Cybersecurity researchers have intercepted vast quantities of private voice calls and text messages, including potentially sensitive communications of government and military officials, transmitted over completely unprotected satellite communication links.
When the researchers decided to put satellite communications under scrutiny, they thought they would find some flaws. What they discovered was much worse than their wildest dreams. Using a commercial off-the-shelf satellite dish mounted on the roof of a university campus in San Diego, they scanned internet traffic routed via 39 geostationary satellites visible from southern California.
“A shockingly large amount of sensitive traffic is being broadcast unencrypted, including critical infrastructure, internal corporate and government communications, private citizens’ voice calls and SMS, and consumer Internet traffic from in-flight wifi and mobile networks,” the researchers wrote in a statement. “This data can be passively observed by anyone with a few hundred dollars of consumer-grade hardware.”
It turns out that many of these satellites are using outdated equipment, the researchers say. “Geostationary satellites are a somewhat older technology so our expectation was that they will be using some older, outdated cryptography,” Dave Levin, an associate professor in computer science at the University of Maryland who led the research, told Space.com. “So, we thought we would try to listen and then see whether we could break this cryptography. It turned out we didn’t have to because the cryptography wasn’t used at all in large part.”
Geostationary satellites orbit Earth at a distance of 22,000 miles (36,000 kilometers). At this distance, the orbital velocity of a satellite matches the speed of Earth’s rotation. As a result, the satellite appears suspended above a fixed spot on the equator, having a stable view of a large portion of the globe.
Before the advent of low-Earth-orbit internet-beaming megaconstellations such as SpaceX’s Starlink, geostationary satellites were the dominant solution for satellite communications. They are still widely used today, including for military purposes. The satellites scrutinized in the new study make up only about 15 percent of the world’s entire geostationary fleet, Wenyi “Morty” Zhang, a PhD researcher at the University of California, San Diego, and co-author of the study, told Space.com. He thinks the scope of the problem is likely much worse.
Levin said that what the team found was “as bad as one could hope.” The researchers could listen to private phone calls, read text messages, but also see sensitive traffic transmitted by companies and government and military organizations. Data of passengers using in-flight WIFI provided onboard of commercial airliners were also easily visible.
“There were way more things in the clear than we had anticipated,” Levin added. “Moreover, there were also more sensitive things than we had anticipated.”
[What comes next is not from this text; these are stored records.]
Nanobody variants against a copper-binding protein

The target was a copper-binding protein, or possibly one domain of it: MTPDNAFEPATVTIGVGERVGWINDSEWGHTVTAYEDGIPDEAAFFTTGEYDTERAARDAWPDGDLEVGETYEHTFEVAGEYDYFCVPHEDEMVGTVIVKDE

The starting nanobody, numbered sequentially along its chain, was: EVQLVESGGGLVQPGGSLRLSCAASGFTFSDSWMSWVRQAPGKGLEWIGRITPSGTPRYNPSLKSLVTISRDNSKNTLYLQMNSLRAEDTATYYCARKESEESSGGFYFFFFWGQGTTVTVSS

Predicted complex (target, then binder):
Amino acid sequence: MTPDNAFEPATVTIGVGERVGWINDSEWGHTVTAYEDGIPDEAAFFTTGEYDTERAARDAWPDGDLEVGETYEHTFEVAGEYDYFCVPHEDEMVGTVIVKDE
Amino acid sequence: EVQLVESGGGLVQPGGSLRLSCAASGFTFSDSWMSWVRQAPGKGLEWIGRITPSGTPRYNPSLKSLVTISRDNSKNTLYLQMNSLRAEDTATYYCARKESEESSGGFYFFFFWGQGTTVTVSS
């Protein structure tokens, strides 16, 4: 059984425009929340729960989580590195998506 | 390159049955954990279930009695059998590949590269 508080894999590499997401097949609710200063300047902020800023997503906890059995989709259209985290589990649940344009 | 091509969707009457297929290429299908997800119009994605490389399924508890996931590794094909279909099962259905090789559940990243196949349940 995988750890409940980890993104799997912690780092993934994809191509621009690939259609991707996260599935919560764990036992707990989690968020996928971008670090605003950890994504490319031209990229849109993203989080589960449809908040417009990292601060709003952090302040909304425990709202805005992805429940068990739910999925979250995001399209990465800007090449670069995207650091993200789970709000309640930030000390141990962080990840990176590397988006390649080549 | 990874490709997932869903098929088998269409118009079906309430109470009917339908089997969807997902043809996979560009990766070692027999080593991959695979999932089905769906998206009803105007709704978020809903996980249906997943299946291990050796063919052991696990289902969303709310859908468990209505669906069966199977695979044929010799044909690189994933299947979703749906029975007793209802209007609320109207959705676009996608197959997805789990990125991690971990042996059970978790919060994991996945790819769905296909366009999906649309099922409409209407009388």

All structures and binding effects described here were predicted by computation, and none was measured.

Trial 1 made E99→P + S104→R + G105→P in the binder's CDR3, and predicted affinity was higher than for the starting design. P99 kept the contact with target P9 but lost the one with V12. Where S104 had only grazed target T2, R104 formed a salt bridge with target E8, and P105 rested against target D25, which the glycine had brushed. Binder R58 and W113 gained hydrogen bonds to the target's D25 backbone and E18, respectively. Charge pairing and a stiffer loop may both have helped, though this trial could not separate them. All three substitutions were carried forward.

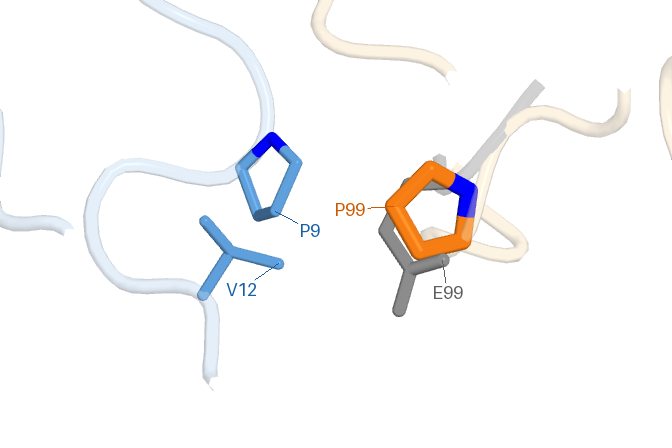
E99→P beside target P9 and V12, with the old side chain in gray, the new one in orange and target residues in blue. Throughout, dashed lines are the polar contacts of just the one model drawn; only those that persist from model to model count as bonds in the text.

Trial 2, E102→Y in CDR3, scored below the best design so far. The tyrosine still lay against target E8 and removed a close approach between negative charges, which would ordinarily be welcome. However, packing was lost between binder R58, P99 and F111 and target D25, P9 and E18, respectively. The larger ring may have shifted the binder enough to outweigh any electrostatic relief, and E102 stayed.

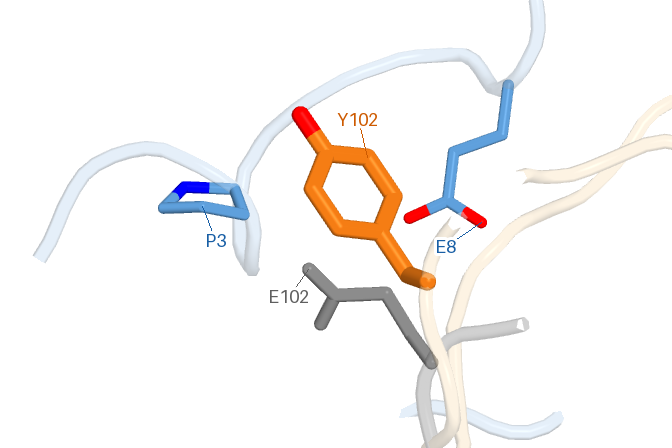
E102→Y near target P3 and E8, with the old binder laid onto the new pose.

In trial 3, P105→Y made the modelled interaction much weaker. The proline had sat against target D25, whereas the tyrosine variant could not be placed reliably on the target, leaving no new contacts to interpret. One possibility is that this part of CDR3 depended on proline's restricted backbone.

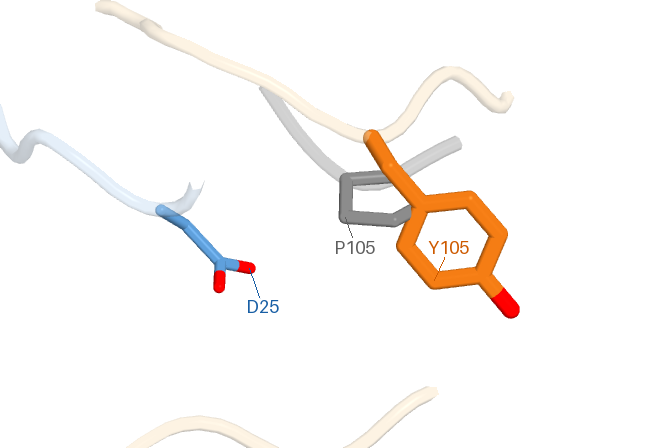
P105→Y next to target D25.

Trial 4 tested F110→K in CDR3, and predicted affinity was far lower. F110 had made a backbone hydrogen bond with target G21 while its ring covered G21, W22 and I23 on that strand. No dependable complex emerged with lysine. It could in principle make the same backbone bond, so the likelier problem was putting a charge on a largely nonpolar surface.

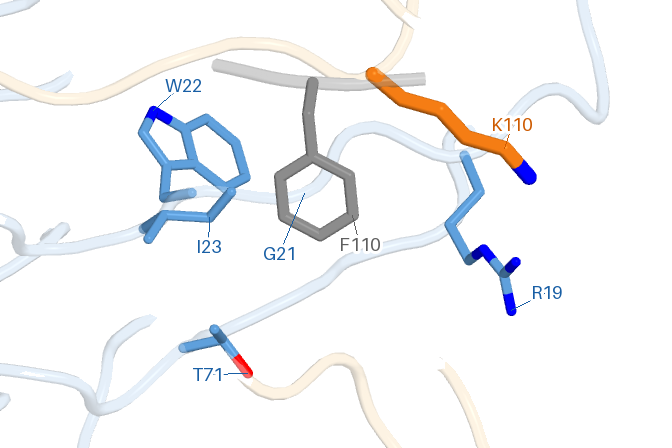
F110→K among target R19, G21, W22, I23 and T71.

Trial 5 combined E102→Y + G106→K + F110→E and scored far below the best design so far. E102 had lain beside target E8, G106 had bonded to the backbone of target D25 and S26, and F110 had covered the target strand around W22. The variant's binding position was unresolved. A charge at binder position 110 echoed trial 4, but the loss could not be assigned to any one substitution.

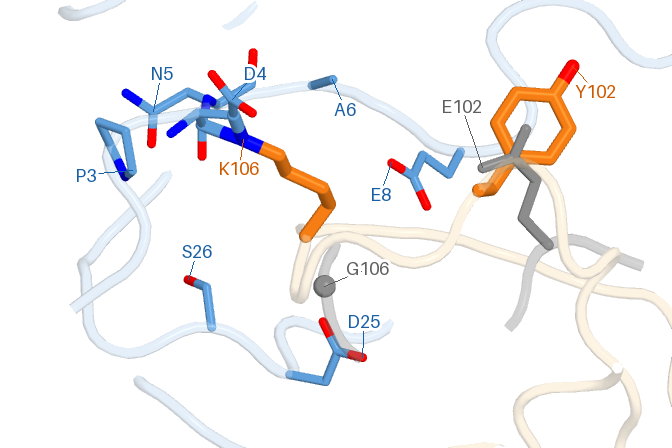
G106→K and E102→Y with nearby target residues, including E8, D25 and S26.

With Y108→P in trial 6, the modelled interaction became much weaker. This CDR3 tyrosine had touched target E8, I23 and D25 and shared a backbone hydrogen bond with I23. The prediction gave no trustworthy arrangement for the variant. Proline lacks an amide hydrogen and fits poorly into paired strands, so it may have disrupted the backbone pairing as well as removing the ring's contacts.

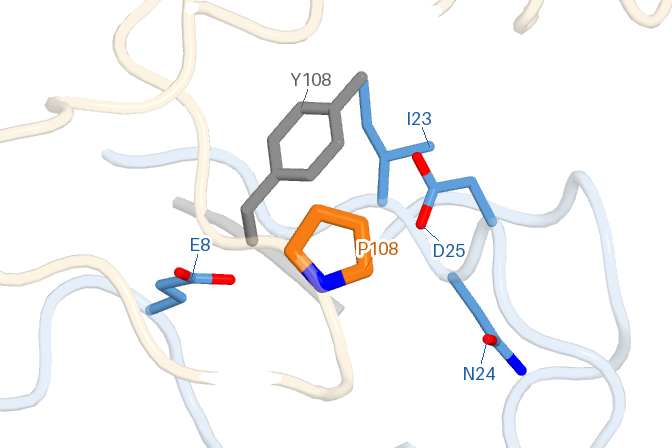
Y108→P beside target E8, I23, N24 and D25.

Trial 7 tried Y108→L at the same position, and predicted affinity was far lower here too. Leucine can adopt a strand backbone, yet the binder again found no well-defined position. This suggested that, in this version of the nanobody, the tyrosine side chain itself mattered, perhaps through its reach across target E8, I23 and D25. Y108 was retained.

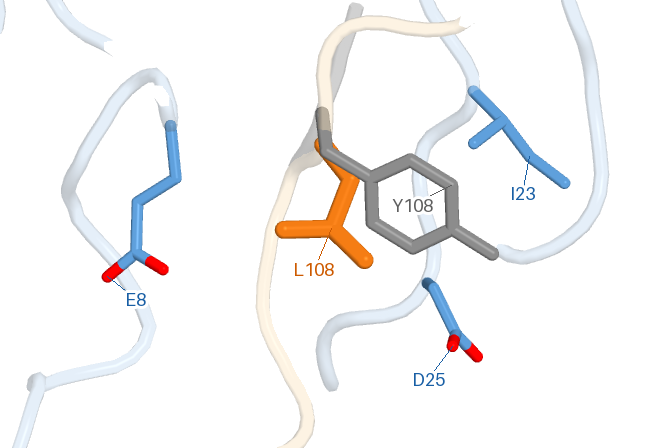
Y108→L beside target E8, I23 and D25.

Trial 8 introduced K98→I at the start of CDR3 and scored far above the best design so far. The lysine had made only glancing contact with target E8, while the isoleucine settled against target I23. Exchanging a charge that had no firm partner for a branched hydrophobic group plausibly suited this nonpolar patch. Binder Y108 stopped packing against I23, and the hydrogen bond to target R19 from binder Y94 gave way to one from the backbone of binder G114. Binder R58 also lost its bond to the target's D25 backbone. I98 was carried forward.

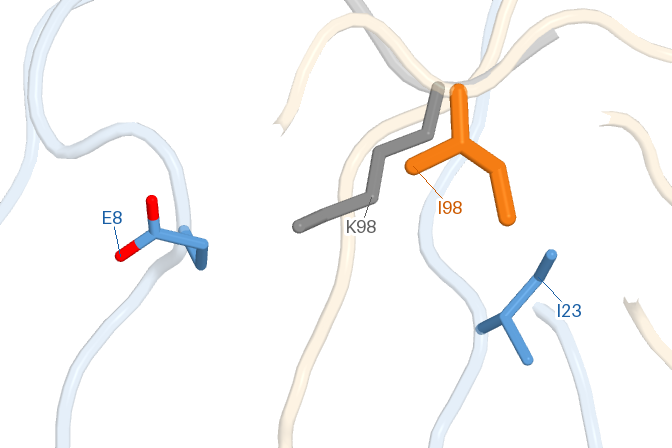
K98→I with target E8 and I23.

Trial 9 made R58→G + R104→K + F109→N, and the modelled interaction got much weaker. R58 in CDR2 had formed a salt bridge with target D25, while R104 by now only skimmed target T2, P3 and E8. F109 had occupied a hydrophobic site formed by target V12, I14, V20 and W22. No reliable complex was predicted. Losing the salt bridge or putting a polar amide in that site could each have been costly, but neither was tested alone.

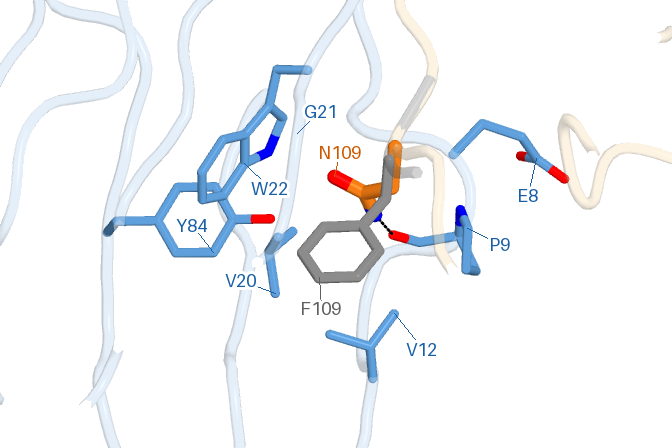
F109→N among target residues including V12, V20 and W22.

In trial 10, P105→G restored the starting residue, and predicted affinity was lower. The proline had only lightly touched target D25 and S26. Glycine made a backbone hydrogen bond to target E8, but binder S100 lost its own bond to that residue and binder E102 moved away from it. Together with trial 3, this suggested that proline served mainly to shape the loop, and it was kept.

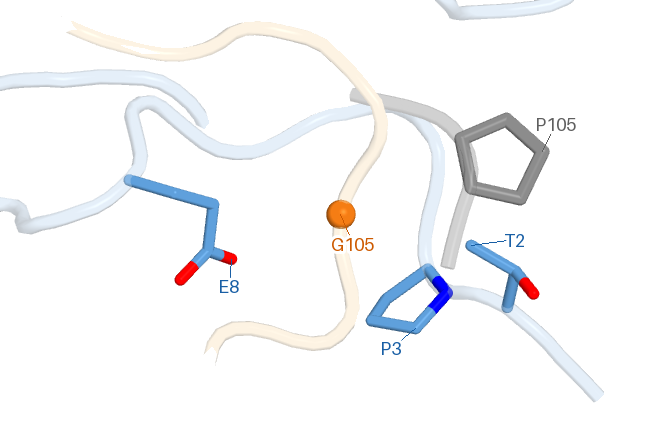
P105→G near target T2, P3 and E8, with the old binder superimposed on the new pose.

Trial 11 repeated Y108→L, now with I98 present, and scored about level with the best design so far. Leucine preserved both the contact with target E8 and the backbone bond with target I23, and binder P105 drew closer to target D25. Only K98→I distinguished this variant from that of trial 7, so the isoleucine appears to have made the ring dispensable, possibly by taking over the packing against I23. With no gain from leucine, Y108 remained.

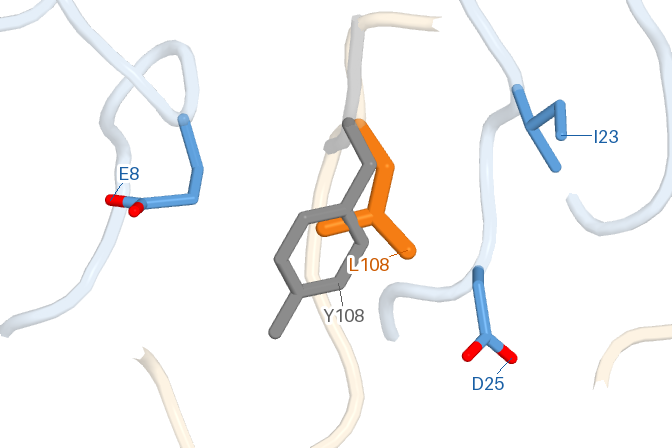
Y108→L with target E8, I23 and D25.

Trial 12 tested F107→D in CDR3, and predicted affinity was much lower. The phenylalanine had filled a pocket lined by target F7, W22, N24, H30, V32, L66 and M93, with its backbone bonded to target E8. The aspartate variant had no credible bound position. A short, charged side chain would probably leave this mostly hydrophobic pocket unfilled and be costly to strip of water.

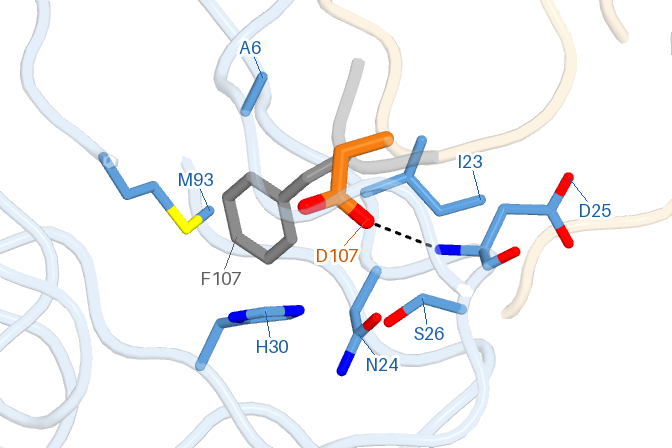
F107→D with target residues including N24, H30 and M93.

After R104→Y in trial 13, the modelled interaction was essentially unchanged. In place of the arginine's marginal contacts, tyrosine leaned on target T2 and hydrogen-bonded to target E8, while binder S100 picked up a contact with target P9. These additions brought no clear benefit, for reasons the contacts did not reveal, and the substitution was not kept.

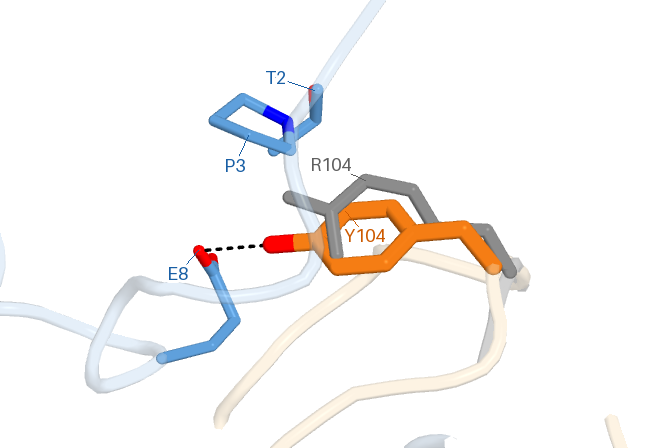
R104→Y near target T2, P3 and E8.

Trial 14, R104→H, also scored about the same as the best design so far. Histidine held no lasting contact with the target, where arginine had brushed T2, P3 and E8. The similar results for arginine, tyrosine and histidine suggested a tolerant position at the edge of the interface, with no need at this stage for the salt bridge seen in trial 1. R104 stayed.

Zhang said the transmissions included messages sent by Mexican military and the police, and even some communications by the U.S. Government.
“It was quite shocking to us,” said Zhang, who built the eavesdropping antenna and led the technical side of the project. The entire set-up, he said, cost a few hundred dollars and consisted of commercially available equipment.
The complete absence of encryption of the satellite links was only one part of the problem, added Levin. Hundreds of companies, frequently unaware of the workings of satellite communications systems, were sending their data via those satellites without end-to-end encryption, which is a standard in today’s secure internet communication.
Data being transmitted by hundreds of companies including mobile telephone operator T-Mobile were thus in plain sight of the researchers. The team has not yet disclosed the names of all the affected companies. They are bound by responsible disclosure rules that require them to give the affected parties time to fix the problems before making their issues public, but they stated that millions of users have been made vulnerable through the complete lack of encryption.
The researchers spent mere days investigating each of the satellites. Still, the amount of intercepted communications was mind-boggling. A dedicated attacker could easily harvest even more data. And in addition to gathering sensitive information, attackers could find many ways to actively exploit those vulnerabilities.
“Just from being able to see people’s text messages, you might be able to get their two-factor authentication codes and then log into systems as them,” said Levin. “But an adversary could step up to another level and begin interjecting their own messages. They could, for example, try to interfere with critical infrastructure.”
Levin added that although the affected companies first didn’t want to believe they had a problem of such a scope at their hands, they all responded “positively” and in many cases were not even aware how much of their data was transmitted via satellites.
The research was presented in the Proceedings of the 32nd ACM Conference and is available online.